What is the cost incurred to Oxbridge on that?
We're kinda doing a lot of this in-house. The costs, we've been able to develop this entire platform on an extremely low budget at this point because we're doing all of this, majority of it is done in-house. Of course, we have some attorney fees and audit fees and so on. Those have not been significant.
Cool. It's, seems like the company is really starting to move forward, and you have two very, you know, I think, neat things that are unfolding the last, you know, 60, 90 days, 30, 90 days. Look forward to see how things unfold.
Yes. We're very excited about this. Thank you, Ken.
Ladies and gentlemen, as a reminder, if you would like to ask a question, please press star one on your telephone keypad. Ladies and gentlemen, there are no further questions at this time. I now would like to turn the call back to Mr. Madhu for closing remarks.
Thank you for joining us on today's call. Before we wrap up, I want to thank our employees, business partners, and investors for their continued support.
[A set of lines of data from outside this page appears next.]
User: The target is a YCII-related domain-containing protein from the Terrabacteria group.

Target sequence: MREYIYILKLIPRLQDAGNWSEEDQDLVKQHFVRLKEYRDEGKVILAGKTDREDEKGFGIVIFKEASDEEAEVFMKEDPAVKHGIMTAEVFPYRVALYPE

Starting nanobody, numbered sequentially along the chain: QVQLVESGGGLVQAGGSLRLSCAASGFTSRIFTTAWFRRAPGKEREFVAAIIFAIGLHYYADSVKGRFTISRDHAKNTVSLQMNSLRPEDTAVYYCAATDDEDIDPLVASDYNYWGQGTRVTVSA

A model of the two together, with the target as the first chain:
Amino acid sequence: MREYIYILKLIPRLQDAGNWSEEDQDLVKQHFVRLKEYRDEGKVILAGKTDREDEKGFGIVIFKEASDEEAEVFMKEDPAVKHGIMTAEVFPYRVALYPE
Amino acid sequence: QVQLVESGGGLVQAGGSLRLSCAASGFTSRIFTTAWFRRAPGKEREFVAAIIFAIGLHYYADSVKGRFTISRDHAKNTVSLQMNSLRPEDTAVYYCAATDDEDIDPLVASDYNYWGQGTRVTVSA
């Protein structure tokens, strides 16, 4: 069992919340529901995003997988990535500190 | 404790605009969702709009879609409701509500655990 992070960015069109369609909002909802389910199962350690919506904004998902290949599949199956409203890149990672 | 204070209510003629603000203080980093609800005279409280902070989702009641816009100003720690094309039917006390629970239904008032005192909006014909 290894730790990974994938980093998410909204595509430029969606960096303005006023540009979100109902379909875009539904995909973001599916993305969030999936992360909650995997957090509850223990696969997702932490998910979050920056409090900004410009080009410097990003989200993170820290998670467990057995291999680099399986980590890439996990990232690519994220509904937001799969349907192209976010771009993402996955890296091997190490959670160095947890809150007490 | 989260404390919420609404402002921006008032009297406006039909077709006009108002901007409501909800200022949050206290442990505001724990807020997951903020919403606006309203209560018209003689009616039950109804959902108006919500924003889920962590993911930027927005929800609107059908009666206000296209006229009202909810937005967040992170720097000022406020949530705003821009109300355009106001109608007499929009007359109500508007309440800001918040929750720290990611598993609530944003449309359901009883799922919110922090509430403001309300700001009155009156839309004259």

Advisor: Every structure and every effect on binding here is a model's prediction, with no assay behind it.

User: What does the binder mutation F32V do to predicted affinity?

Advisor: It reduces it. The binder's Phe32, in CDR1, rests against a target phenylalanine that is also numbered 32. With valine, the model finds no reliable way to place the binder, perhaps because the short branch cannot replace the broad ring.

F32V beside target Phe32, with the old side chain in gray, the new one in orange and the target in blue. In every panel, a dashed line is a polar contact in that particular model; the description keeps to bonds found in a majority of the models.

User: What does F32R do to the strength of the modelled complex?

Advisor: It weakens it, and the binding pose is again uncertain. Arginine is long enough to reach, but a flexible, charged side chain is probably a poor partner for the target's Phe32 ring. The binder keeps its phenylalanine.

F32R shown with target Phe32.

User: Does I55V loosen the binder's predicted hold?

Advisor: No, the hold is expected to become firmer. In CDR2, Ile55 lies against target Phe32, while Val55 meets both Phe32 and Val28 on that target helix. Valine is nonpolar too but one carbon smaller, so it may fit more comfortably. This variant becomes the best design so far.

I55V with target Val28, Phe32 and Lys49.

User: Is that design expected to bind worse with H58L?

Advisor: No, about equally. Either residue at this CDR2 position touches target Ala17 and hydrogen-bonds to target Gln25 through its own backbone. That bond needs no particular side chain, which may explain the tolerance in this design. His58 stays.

I especially want to express our gratitude to the Oxbridge Re team, who continue to leverage their significant experience to manage and build our business during these challenging times. We look forward to updating you on our next call. If you have any further questions, please contact us anytime. Thank you again for your time and attention today, and your interest in Oxbridge Re. Operator?
Thank you, sir. This concludes today's conference. You may now disconnect your lines at this time. Thank you for your participation.